Bijgewerkt: 13 mei 2025
Als ze erover uitgepraat was, had ze de schijnbare rustigheid van iemand die meent, al is hij 't nooit zeker, dat men hem niets meer verwijten kan. De oude heer Peter en zijne vrouw kwamen arm aan arm binnen. Ze waren allebei klein, Donaat mager en gebogen, Cordule lijvig en thoopegezakt.
Dan een stil gejubel daarbinnen, een blijde sprong van 't bloed, een teug van licht in het hoofd. Hij is 't! Hij is 't! De deur vliegt open en ja, ja, hij is 't; hij is 't waarlijk! .... Na een breeden vloed van liefde, konnen Donaat en Cordule hem aankijken. Ze deden het geheimzinnig, een sluw onderzoek aanleggend, traagzaam en zeker.
En hij was zeer trotsch op Sabine. Cordule knikkebolde maar, en ze moest zelf de druiven in een frisch water doopen eer ze toestond dat Simon ze opnam. De avond ook was lief en gezellig. Simon was even vroolijk, lachte en praatte zonder ophouden. De oudjes werden moe van zaligheid. Eens, na een ongewoon oogenblik van stilte, vroeg Donaat.
Eene hevige aandoening schoot als een schicht door de kamer. Donaat liet zijne sigaar vallen, vatte onwillekeurig de sporten van zijn zetel. Cordule zakte.
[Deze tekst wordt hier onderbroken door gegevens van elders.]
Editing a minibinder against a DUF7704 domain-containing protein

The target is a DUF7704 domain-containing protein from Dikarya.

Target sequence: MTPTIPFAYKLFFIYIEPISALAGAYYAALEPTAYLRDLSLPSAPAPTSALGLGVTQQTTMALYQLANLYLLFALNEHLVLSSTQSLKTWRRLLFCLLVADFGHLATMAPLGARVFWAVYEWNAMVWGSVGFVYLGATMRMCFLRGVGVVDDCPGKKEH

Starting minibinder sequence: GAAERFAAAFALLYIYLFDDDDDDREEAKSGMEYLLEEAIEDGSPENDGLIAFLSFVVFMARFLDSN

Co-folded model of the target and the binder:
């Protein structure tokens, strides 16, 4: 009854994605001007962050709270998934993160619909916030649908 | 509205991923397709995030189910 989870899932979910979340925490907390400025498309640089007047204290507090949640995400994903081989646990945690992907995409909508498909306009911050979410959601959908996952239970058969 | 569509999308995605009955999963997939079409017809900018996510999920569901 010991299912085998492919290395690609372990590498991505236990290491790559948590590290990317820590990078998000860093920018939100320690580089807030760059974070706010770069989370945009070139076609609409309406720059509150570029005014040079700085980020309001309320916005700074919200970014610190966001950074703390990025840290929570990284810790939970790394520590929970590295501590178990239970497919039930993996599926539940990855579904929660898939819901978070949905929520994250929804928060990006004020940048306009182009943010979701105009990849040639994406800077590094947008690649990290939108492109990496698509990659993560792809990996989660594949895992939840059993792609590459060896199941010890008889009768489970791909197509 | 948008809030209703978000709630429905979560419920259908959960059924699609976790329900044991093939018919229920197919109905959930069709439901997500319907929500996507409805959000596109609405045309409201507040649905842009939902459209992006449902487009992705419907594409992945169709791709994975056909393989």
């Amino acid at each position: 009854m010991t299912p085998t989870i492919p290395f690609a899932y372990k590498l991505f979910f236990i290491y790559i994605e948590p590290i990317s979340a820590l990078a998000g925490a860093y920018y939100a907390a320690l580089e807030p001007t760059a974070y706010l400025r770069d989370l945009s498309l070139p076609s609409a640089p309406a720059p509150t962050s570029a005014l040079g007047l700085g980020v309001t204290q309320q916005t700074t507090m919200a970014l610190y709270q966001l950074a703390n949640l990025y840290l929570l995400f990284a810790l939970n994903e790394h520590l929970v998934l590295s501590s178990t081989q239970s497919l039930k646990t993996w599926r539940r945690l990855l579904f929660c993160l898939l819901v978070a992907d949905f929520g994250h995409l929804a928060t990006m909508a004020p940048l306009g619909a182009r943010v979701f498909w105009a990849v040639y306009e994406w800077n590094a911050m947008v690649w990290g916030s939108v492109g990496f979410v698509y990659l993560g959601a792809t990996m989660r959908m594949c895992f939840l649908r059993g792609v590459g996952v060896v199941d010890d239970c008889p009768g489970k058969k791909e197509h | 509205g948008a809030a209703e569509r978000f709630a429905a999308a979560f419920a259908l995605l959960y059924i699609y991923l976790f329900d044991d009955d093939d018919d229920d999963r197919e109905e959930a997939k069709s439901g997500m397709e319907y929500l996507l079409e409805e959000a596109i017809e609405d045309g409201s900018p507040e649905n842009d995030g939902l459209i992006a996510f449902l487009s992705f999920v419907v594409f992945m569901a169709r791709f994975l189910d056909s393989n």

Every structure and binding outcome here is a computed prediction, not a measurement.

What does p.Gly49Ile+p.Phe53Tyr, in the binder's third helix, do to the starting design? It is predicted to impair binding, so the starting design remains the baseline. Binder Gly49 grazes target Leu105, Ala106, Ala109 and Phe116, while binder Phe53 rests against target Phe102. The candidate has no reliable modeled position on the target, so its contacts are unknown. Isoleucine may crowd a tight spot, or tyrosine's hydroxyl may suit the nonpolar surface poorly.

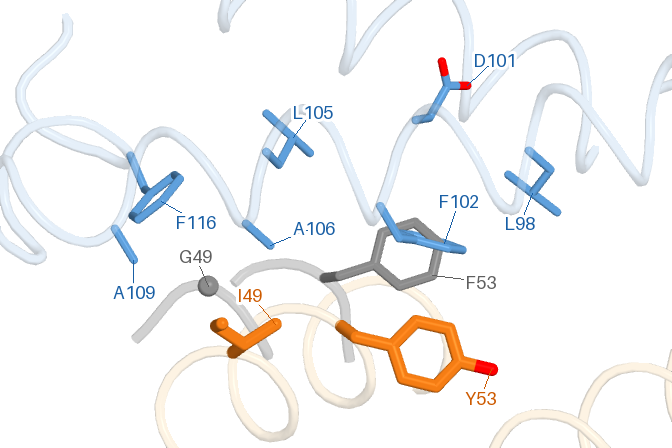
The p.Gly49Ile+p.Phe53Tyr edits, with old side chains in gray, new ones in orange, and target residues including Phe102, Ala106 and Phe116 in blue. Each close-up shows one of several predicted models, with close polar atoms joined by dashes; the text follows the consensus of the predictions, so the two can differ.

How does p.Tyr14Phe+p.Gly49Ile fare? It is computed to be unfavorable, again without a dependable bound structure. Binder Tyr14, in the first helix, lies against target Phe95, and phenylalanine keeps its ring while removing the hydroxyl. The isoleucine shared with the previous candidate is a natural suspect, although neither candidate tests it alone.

Thoop en traag slierde een strenge borduurzijde, haperend over hare wollen rokken, op den grond. Uit zijn donkeren hoek had het hooge kasthorloge zijn schedel doen kraken en smeet nu, regelmatig, twaalf klare tongslagen uit. Twaalf!
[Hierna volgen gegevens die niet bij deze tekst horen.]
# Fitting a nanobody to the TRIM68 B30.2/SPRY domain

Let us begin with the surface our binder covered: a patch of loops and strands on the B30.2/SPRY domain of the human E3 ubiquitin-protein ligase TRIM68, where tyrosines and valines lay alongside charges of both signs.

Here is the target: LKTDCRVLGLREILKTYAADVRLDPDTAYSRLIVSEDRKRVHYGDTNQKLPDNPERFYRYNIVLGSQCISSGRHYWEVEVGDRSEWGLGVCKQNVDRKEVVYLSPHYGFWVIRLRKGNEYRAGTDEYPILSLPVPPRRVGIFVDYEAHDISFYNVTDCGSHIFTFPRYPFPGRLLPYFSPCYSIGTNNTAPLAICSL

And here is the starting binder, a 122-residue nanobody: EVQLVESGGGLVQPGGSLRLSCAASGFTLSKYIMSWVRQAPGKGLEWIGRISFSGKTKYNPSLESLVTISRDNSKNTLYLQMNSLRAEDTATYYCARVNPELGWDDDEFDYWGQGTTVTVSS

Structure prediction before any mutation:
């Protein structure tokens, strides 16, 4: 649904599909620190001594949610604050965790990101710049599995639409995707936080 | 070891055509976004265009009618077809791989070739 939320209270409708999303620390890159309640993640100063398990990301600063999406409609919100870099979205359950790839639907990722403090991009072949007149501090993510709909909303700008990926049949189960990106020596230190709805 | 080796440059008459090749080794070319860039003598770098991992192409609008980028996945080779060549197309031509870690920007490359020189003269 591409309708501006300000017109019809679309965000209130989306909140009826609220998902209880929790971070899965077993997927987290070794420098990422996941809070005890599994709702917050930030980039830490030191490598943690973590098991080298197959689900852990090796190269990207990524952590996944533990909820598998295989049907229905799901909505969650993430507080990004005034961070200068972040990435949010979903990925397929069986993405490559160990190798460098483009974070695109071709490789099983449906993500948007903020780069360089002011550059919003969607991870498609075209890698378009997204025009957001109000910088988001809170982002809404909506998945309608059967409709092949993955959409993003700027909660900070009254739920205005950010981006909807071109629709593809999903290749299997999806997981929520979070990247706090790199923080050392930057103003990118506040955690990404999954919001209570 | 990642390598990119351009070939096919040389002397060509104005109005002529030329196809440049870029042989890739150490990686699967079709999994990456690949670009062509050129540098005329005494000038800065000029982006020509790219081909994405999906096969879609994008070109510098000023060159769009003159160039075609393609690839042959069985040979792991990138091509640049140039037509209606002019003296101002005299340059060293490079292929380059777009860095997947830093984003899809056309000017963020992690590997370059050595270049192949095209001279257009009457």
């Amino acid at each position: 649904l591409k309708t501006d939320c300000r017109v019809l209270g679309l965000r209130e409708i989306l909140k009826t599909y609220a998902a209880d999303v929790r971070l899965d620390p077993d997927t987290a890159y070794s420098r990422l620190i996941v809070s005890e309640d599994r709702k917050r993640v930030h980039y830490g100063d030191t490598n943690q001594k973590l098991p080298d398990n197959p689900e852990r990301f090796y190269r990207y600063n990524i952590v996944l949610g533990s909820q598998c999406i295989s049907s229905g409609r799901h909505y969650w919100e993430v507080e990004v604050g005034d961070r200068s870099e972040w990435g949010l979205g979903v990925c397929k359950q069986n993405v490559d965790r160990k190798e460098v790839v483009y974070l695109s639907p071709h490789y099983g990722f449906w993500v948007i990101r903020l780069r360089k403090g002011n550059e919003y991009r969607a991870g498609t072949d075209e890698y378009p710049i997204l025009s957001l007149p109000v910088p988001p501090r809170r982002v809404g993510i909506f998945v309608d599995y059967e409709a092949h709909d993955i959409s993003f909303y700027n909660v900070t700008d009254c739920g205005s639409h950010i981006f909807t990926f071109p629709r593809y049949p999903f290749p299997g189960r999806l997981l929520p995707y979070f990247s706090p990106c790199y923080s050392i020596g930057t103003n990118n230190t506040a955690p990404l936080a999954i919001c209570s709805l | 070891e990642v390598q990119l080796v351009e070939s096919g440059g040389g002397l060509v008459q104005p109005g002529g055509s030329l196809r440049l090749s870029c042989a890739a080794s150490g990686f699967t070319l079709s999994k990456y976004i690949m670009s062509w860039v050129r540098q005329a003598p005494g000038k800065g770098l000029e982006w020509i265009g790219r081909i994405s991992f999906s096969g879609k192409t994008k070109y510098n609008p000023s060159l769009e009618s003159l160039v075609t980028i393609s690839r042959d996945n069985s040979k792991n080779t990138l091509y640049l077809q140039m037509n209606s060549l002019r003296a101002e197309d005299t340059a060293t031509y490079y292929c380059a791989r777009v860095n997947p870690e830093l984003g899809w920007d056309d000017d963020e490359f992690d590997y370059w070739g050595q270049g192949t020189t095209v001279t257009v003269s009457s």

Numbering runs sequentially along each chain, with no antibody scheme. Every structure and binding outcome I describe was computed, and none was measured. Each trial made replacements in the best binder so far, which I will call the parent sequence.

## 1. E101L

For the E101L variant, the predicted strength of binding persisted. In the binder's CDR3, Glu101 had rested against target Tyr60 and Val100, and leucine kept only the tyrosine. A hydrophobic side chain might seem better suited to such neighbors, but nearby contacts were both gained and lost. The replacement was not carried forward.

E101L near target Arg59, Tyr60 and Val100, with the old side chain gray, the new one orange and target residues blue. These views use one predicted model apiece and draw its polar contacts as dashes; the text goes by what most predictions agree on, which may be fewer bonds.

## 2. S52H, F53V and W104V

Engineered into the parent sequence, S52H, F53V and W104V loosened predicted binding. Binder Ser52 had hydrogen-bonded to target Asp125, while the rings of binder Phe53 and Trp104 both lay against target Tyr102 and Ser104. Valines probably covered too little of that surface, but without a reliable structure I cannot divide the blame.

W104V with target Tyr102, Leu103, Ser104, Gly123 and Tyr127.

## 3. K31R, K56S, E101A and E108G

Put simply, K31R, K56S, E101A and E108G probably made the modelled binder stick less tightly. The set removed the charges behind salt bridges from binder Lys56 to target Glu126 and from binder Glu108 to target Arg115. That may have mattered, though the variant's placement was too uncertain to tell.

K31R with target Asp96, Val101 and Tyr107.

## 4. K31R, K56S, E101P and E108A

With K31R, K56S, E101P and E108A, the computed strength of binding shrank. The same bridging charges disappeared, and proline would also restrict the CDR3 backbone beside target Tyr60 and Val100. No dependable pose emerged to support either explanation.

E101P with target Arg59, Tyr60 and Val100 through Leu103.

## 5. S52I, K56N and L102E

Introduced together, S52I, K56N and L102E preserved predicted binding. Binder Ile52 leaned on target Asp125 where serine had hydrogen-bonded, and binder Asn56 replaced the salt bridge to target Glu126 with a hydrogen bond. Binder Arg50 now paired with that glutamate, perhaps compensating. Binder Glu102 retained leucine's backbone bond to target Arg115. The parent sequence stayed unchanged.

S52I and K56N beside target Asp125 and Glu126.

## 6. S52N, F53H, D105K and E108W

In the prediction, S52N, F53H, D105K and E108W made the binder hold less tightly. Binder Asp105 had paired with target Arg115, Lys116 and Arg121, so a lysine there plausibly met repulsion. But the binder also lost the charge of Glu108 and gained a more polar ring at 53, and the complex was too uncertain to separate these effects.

Zij dachten niet daaraan en zij wisten niet dat Simon er aan kon denken. Ze hadden een zoeten, geleidelijken ouderdom. Dan, plots, was dat ongeluk gekomen de zoon van tusschen hen weggerukt! 't Zou een slag zijn zonder genade. Donaat kromde lager naar den grond en Cordule zonk dieper ineen. Ze begrepen niet de beteekenis van wat men een politieke misdaad noemde.
En hij had een groote gedachte, die woelde in zijn hoofd, dat alle kleine gedachtjes wegdrong, gelijk een dwingeland. Cordule, niet verre van hem, borduurde. Hare korte handjes betastten en overstreelden het luie borduurwerk. De naald was zonder draad.
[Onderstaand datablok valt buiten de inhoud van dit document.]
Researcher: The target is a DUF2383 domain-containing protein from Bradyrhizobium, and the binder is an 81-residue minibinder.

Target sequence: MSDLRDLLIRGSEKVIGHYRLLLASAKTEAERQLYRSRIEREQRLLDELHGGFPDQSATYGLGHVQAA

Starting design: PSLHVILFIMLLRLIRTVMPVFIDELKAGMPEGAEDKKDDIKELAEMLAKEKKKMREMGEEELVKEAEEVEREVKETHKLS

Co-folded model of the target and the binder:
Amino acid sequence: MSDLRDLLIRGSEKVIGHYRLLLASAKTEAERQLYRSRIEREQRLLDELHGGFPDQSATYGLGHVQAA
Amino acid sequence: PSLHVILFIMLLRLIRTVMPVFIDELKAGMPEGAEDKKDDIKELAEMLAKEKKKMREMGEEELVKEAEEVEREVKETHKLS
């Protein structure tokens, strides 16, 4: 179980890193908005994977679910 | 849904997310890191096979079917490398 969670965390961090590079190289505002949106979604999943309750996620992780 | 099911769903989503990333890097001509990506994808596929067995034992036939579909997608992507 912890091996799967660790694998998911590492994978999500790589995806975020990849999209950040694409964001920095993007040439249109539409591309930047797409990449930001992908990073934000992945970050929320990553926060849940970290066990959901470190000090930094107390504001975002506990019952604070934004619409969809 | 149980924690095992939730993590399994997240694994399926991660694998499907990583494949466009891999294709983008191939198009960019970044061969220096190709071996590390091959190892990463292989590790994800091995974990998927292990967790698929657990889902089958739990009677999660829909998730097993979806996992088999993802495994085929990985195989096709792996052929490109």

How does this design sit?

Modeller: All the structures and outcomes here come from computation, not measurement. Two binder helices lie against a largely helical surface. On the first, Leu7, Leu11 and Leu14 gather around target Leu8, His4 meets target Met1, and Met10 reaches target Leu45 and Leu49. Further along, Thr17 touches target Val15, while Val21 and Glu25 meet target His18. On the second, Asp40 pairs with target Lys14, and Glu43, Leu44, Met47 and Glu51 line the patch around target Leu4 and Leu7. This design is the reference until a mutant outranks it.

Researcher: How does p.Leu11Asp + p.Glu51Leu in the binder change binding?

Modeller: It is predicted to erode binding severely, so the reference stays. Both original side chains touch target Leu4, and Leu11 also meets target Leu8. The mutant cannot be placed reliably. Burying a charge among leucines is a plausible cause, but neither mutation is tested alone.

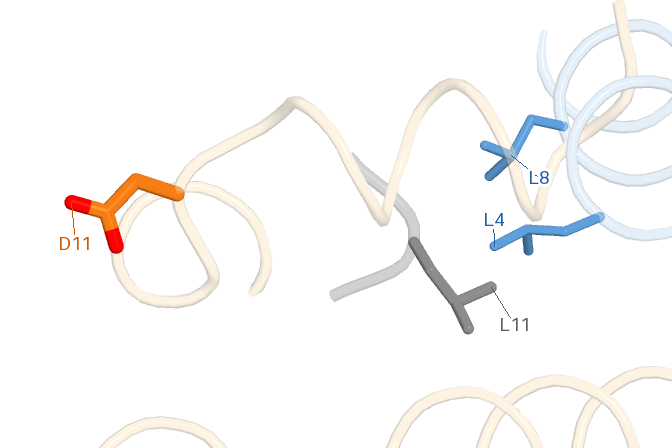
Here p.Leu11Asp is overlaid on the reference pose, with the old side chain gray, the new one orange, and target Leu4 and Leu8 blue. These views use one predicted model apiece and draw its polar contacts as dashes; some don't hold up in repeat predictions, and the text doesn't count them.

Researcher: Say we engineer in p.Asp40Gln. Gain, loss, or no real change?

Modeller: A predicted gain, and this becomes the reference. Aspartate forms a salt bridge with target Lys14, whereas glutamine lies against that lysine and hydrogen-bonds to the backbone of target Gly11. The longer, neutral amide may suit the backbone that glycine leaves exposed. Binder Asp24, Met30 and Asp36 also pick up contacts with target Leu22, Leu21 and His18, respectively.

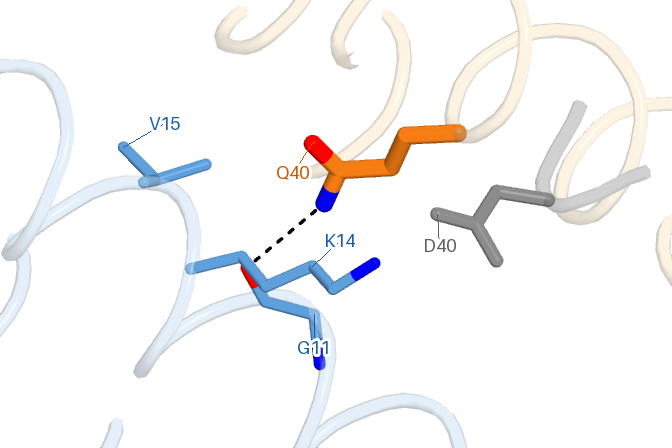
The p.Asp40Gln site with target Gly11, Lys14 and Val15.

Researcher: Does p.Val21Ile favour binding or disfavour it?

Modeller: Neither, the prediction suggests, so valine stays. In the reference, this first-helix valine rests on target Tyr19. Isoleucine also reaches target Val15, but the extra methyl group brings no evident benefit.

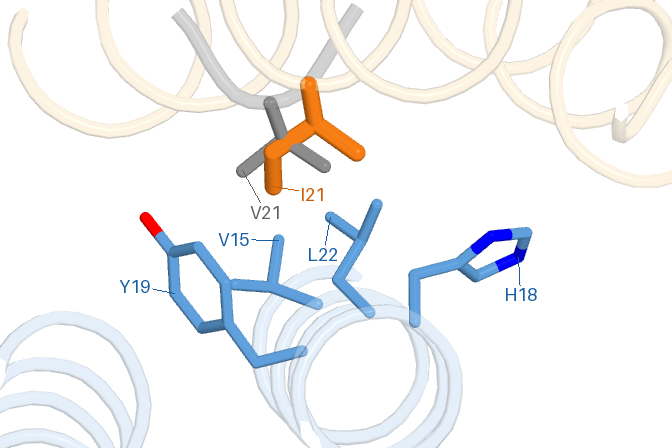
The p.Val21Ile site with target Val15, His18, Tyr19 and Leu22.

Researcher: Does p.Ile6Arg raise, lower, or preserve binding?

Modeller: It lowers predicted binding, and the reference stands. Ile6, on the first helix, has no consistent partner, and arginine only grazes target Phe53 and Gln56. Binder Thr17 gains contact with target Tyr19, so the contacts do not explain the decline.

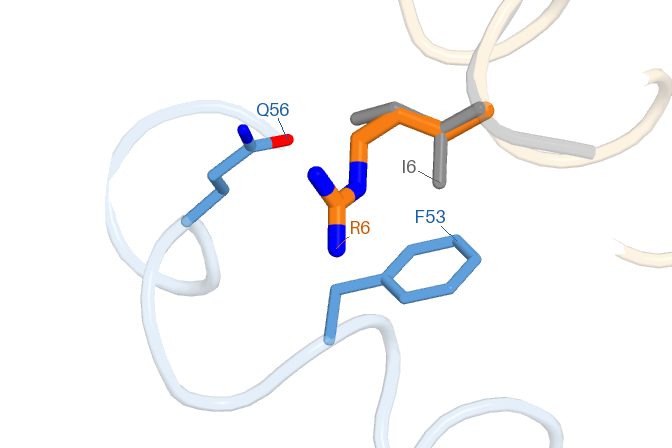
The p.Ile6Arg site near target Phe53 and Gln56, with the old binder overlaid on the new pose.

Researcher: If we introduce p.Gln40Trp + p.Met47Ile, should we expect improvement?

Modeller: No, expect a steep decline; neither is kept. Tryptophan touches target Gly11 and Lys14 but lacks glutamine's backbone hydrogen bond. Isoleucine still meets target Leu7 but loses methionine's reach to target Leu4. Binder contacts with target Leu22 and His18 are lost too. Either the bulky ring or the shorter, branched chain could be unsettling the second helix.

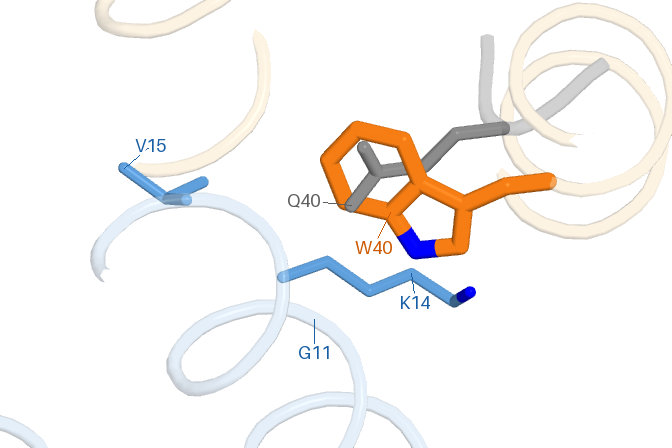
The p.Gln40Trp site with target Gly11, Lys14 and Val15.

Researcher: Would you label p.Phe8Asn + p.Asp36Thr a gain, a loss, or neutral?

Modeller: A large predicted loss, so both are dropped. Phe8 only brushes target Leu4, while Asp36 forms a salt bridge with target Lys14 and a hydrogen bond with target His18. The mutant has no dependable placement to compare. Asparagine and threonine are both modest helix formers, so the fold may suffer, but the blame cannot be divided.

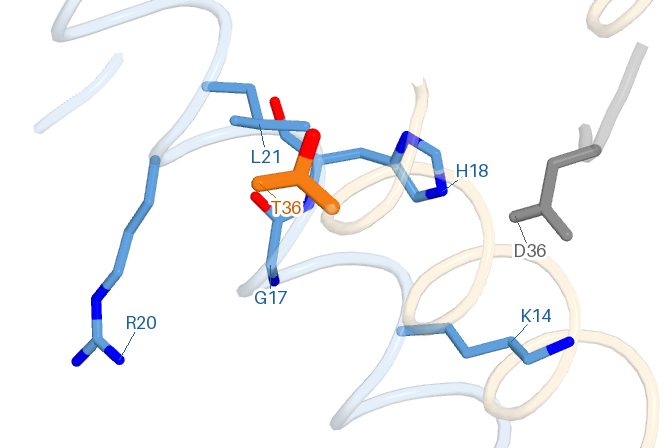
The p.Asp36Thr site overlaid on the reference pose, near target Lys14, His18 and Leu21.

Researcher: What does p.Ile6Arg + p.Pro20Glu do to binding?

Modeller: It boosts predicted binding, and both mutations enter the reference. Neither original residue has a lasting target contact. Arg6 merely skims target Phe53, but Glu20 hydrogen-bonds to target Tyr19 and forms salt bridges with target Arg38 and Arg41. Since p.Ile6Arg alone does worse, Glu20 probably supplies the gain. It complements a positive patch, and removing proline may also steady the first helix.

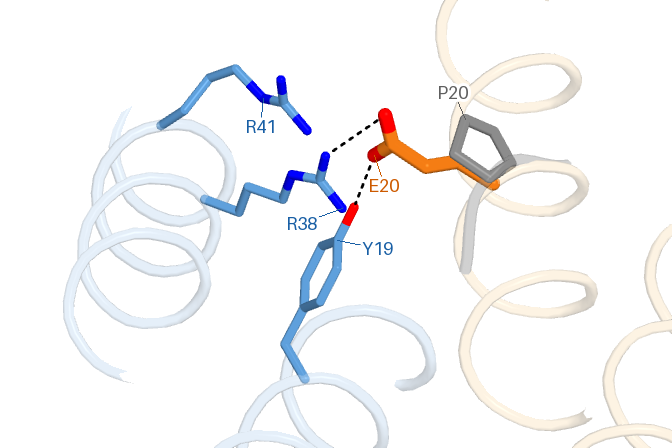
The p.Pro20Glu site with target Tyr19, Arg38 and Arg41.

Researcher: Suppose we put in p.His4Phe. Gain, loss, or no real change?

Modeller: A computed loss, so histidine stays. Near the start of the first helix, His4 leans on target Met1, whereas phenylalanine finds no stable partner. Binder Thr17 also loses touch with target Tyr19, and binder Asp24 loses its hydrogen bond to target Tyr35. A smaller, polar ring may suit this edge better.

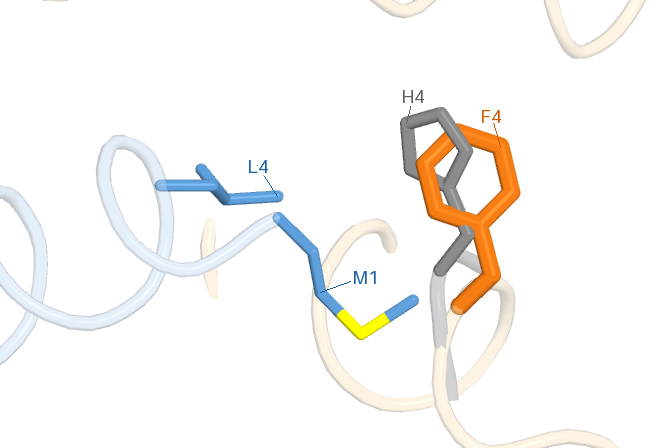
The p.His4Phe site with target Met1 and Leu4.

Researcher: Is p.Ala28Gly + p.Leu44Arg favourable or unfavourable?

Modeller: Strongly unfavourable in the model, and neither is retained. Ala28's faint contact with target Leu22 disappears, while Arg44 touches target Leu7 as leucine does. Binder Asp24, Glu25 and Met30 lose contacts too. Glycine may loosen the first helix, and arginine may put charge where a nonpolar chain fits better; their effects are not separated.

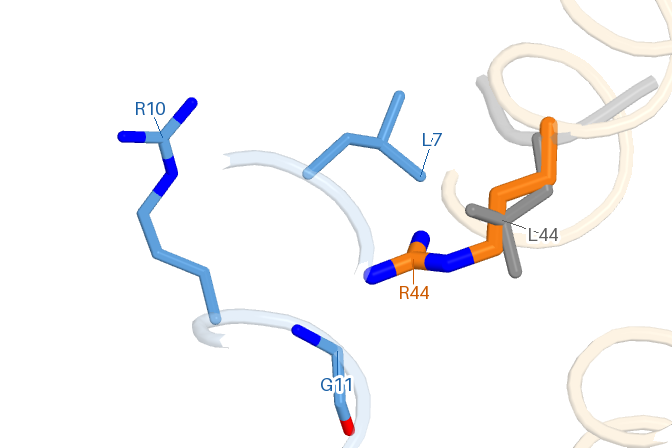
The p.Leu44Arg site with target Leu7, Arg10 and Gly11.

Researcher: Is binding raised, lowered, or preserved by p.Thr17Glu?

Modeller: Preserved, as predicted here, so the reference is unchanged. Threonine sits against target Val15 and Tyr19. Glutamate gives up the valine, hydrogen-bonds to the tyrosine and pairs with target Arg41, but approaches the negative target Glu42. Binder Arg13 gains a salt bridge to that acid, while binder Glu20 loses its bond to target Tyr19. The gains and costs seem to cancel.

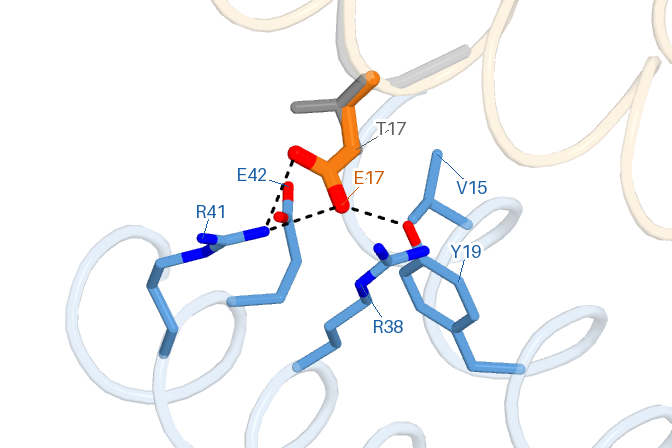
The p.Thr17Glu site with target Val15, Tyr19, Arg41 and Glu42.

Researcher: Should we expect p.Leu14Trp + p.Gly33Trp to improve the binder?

Hij blikte zijwaarts naar Cordule, die rood stond en sprakeloos. Hij blikte naar de rolling van tranen die éen vóor éen over hare wangen wippelden, en naar de hoop die onder de tranen scheen. Hij knikte toen, zwijgend, kuchend, hevig bewogen. Ik ben zeer gelukkig, zei Francine nauwelijks hoorbaar, zeer gelukkig .... dat ik u dit geluk brengen kan.
Cordule huiverde, vond ineens eene groote kracht en gebood streng: Sabine! Sabine! Sabine zweeg, kwam het vuur in den haard oppoken en maakte daarbij een toornig lawaai. Dan begon ze binnensmonds te mompelen, drilde ongedurig van 't eene meubel naar 't ander de kamer rond, verroerde 't een en ander redeloos en, wegloopend, trok tamelijk hard de deur dicht op hare hielen.
Iedermaal huiverde ze na een tijdje, keek, als iemand die men op kwade inzichten betrapt, schielijk om naar den ouden Peter, zag, in een groote liefde, hoe de oude Peter zelf daar bezig zat. Vader, zei ze stil, zou-je geen kopje koffie .... ? Hij glimlachte dwaas, sprak niet, schudde zijn hoofd. Dan stond Cordule recht en nam een fosfoordoosje.
Ze waren tamelijk gegoed, leefden stil, vergaarden, op 't einde van elk jaar, het spaarpotje van den man en het spaarpotje van de gade, want Donaat bestierde zijne renten met geslepen vooruitzicht en Cordule regelde hare keuken met huishoudelijke zuinigheid. 't Zou al geld zijn voor hun zoon. Ze waren gelukkig.